While not directly tied to mortgage rates, the fed funds rate affects them due to its impact on lenders’ borrowing costs. As their expenses raise, they pass them onto consumers.. Sooner than later, the fed funds rate hike is going to impact borrowers.
“Both the Treasury yield and the mortgage rate now are in the neighborhood of early-2015 lows. These declines are not what the market anticipated when the Fed raised the Federal funds rate in December “
~ Freddie Mac chief economist Sean Becketti, February 4, 2016
Agents and buyers said it throughout 2015 in the DC Metro region and across the country:
there weren’t enough homes to meet demand. The short supply of homes is a hallmark of a seller’s
market and it will continue this year, bringing heavy competition for existing inventory and
buoying home prices.
Relaxed credit standards and buyer options should reduce the affordability problem for first-time home buyers and Millennials and take away some of the sting of higher home prices. In turn, well-funded buyers will make for satisfied home sellers.
Sweethomeva sees plenty of room for buyers to make out well in 2016. After all, even if mortgage rates rise to 4.5 percent as they are expected to, they will still be historically low; a full percentage point below the rate during the Recession of 2008. The relatively low FRM – and high rents – should motivate first-time home buyers to enter the market and let’s not forget, the housing crisis and subsequent recession gave buyers time to prepare for ownership.
Buyers have had a few more years to save up for larger down payments and improve their credit scores so there are more qualified buyers than even a few years ago.

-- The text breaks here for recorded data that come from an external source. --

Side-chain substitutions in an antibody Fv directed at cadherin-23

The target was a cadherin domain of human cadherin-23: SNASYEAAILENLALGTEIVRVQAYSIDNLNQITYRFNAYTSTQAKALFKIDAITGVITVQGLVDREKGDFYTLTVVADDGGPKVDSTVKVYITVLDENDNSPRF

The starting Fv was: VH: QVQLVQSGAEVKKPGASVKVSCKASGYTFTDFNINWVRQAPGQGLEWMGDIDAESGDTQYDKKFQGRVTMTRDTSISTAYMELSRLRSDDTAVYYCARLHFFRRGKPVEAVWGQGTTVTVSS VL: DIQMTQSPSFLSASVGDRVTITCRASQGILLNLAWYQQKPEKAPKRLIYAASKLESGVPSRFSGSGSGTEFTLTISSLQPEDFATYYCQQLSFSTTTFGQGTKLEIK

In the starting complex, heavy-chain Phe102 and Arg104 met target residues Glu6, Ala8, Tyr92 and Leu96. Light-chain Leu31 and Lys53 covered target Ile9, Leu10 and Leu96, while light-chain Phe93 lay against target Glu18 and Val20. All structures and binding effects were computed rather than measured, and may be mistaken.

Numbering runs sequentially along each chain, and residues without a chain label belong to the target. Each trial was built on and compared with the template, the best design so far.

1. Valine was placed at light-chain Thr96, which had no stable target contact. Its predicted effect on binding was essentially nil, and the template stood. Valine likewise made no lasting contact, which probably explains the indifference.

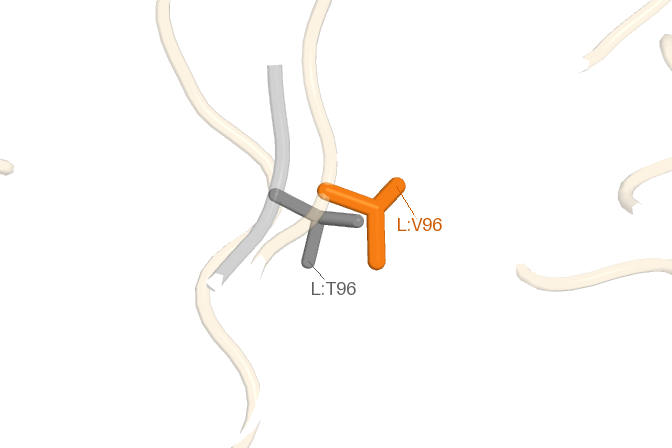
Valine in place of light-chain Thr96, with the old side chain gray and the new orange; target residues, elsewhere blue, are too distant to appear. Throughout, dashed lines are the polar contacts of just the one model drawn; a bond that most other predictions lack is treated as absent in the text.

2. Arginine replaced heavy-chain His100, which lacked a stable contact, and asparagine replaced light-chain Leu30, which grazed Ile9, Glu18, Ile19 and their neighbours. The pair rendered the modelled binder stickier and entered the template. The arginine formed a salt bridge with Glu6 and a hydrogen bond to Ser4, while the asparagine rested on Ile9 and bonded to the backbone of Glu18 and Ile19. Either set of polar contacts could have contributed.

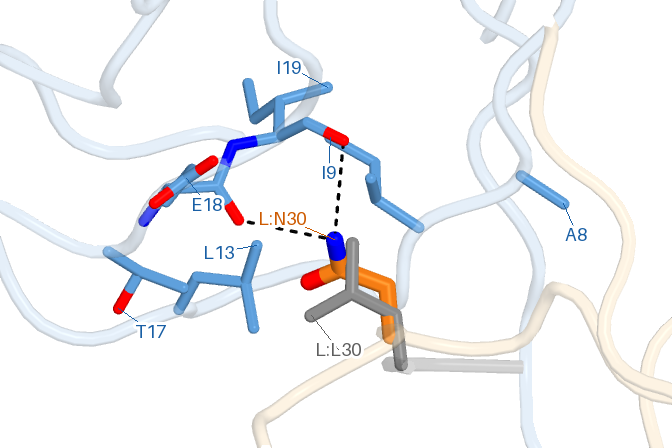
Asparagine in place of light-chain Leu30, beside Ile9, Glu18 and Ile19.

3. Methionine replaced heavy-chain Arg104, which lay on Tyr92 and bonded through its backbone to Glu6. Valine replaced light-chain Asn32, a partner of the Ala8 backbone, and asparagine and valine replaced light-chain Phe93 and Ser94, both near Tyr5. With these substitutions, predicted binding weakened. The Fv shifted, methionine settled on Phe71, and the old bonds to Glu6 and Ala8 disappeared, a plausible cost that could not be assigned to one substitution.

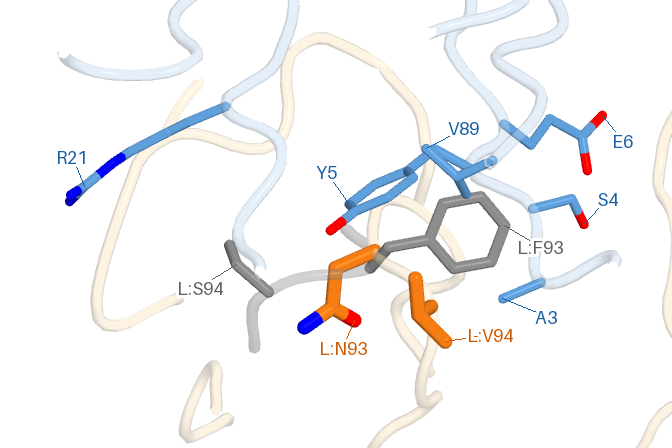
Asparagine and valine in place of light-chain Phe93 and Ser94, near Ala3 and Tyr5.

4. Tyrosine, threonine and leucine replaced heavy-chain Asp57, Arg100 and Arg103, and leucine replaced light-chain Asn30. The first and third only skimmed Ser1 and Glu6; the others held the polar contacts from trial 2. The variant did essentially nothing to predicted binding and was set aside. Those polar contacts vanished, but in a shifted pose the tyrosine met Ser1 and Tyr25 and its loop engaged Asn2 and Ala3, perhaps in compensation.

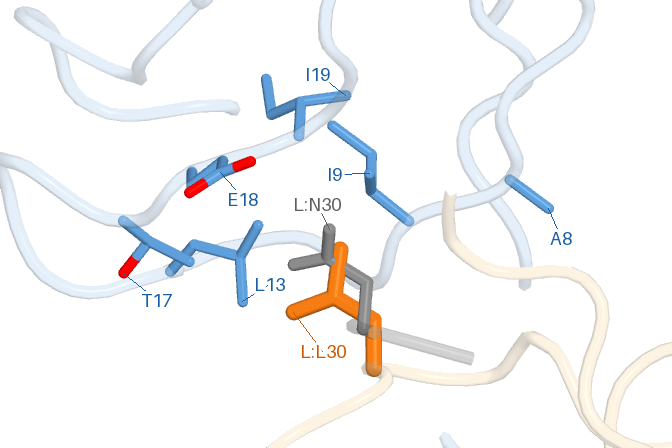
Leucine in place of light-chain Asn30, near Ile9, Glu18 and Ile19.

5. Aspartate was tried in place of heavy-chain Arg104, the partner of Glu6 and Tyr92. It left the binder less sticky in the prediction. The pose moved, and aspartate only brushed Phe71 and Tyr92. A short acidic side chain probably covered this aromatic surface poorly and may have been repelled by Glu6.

~David Charron, president and CEO of Rockville-based multiple-listing service MRIS
Job gains will offset short-term interest rate hikes brought on by Fed Funds increases throughout the year. These upticks will likely lead to an increase in 30-year and 15-year mortgage rates, Sweethomeva expects somewhere between 4.0-4.5 percent, up from 3.8 percent in 2015.

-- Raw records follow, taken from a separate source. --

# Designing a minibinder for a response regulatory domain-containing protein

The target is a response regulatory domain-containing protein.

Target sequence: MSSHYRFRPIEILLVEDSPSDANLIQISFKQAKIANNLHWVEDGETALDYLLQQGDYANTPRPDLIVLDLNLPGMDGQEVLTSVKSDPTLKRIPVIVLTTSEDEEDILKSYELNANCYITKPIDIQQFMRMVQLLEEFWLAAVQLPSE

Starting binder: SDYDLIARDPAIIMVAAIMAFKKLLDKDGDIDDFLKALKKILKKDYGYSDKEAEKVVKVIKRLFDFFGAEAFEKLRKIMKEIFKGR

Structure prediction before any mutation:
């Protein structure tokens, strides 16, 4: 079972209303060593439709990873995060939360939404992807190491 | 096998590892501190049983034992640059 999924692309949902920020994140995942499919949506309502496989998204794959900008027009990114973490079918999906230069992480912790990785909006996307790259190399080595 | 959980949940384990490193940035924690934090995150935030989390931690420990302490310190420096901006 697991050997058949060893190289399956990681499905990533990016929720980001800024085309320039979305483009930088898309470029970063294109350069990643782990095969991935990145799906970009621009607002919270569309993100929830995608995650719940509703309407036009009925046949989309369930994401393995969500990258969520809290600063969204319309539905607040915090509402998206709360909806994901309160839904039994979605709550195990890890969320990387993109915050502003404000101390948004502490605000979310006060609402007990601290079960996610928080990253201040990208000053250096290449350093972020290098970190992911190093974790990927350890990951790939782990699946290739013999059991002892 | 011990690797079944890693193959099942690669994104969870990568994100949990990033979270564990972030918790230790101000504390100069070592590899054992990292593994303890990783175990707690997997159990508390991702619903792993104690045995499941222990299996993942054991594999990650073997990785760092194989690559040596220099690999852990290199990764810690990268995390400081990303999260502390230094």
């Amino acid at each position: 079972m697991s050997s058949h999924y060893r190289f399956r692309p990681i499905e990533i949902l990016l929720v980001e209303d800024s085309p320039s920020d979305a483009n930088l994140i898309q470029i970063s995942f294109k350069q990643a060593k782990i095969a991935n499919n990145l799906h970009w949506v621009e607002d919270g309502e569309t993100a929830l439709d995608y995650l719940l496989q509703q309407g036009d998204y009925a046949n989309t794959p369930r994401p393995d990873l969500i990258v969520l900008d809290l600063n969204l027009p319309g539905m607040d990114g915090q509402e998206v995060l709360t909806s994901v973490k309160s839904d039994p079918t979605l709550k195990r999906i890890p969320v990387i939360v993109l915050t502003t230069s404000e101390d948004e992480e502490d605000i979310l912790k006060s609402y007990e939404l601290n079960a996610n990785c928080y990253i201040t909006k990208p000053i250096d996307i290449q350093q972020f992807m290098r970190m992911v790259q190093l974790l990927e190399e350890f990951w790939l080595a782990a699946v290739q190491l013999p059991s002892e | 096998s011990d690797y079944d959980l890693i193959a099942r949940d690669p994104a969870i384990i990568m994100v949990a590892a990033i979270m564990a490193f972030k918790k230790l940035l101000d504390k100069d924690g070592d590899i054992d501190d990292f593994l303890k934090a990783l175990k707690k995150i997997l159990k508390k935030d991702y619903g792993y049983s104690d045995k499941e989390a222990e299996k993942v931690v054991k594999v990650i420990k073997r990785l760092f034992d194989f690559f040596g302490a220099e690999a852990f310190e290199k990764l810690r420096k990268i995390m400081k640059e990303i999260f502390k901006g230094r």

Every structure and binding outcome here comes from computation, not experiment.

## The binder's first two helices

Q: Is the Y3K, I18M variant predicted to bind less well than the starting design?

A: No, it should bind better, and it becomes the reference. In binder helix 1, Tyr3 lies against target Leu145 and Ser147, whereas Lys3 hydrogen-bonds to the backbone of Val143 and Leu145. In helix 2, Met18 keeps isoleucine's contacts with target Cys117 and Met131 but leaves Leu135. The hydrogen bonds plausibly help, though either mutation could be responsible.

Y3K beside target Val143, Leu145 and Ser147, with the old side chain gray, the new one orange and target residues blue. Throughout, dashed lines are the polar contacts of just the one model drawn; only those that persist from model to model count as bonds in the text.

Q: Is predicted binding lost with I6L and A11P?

The segment of buyers that will experience the most relief are first-time buyers. They’ll have mortgage credit options that were not available during the housing down-turn, including low-and no-down-payment loans, FHA loans and the conventional 97 percent program offered by Fannie Mae. Qualifying first-time home buyers need only to put 3 percent down on a home.
2016 will be a great time to be a seller. Maybe you weren’t planning to sell, but conditions are right to attract Millennials and first-time buyers, especially in the early part of the year. Expect multiple offers.

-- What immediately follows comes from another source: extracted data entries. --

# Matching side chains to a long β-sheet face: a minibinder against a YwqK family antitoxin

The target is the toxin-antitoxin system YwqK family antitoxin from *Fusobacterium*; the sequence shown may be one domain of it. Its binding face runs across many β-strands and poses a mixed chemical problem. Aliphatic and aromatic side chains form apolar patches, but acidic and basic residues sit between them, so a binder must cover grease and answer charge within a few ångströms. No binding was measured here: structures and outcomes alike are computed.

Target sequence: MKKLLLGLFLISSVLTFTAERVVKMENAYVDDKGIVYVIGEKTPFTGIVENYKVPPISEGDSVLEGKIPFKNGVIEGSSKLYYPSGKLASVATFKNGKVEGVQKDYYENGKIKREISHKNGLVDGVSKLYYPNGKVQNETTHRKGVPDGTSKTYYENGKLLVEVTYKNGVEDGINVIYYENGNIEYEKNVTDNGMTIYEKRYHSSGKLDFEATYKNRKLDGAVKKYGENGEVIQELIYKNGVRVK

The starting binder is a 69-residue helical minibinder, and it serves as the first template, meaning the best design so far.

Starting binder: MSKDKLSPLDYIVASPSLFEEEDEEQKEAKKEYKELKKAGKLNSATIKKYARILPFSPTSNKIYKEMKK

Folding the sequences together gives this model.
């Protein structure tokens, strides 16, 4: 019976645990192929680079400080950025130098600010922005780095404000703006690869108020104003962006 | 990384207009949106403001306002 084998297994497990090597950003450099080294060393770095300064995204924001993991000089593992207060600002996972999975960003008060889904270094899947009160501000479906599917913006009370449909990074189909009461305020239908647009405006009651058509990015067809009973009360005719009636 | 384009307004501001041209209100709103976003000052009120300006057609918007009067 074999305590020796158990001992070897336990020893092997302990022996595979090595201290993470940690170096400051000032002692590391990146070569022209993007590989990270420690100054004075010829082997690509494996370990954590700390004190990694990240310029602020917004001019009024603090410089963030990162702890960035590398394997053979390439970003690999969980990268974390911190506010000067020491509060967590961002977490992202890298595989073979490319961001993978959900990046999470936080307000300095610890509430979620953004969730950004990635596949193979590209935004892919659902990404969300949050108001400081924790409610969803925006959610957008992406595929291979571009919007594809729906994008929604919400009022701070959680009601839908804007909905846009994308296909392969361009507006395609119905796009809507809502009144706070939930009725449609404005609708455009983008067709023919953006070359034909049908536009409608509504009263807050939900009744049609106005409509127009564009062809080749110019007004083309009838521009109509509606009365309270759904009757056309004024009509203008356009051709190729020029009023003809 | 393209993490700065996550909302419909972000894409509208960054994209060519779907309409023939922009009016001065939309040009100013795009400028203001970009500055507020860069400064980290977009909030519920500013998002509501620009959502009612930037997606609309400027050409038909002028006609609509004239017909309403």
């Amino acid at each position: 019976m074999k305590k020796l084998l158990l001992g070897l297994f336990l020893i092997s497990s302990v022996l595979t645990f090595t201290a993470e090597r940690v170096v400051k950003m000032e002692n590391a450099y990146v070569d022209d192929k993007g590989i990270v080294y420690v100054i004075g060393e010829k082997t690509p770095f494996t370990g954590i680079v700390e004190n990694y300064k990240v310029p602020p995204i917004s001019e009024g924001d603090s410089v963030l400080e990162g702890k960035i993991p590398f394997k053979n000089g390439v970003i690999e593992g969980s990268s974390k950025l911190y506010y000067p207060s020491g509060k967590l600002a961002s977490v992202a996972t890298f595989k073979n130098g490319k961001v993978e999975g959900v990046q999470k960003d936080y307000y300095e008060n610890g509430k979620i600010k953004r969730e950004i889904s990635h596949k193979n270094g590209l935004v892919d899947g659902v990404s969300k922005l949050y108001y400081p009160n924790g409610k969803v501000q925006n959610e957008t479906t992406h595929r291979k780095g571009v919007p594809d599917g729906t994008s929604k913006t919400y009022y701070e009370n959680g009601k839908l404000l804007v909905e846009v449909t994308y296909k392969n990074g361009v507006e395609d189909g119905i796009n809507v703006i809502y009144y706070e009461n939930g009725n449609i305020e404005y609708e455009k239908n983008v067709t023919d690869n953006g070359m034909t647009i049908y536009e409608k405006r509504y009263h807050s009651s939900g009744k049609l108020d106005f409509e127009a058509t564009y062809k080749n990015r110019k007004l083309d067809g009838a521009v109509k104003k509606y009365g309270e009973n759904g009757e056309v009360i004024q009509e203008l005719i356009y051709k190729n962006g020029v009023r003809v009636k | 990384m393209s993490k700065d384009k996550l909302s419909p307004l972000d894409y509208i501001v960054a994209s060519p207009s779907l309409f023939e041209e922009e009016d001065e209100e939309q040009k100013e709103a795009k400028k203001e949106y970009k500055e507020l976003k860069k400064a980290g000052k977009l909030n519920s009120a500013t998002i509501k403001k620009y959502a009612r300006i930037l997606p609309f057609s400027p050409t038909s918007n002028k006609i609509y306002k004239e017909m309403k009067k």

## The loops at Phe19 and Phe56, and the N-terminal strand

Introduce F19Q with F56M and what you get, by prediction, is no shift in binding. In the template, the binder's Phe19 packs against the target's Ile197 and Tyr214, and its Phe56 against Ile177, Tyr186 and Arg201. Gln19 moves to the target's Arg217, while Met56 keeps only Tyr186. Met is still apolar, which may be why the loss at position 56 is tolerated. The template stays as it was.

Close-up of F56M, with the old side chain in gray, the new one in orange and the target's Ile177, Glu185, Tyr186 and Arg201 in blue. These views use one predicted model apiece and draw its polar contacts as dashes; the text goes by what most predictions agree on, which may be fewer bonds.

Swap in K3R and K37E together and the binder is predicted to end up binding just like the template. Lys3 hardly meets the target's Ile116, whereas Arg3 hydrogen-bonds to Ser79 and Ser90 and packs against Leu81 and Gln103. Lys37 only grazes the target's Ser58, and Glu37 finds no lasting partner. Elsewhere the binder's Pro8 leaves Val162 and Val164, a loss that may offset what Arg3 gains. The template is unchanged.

The start of the year, with unexpectedly low mortgage rates in play, is an excellent time for home buyers to secure financing and get searching for a house to buy. Inventory is going to be tight, so the old adage, the early bird catches the worm, applies. Buyers who start sooner than later not only dodge the next fed funds rate increase, they may avoid bidding wars by being the first to a property..
It’s time for first-time buyers to take steps to home ownership. Great rates and programs are in their favor, but NAR’s December 2015 HOME survey revealed that very few renters have tried and failed to obtain a mortgage; and most don’t even try.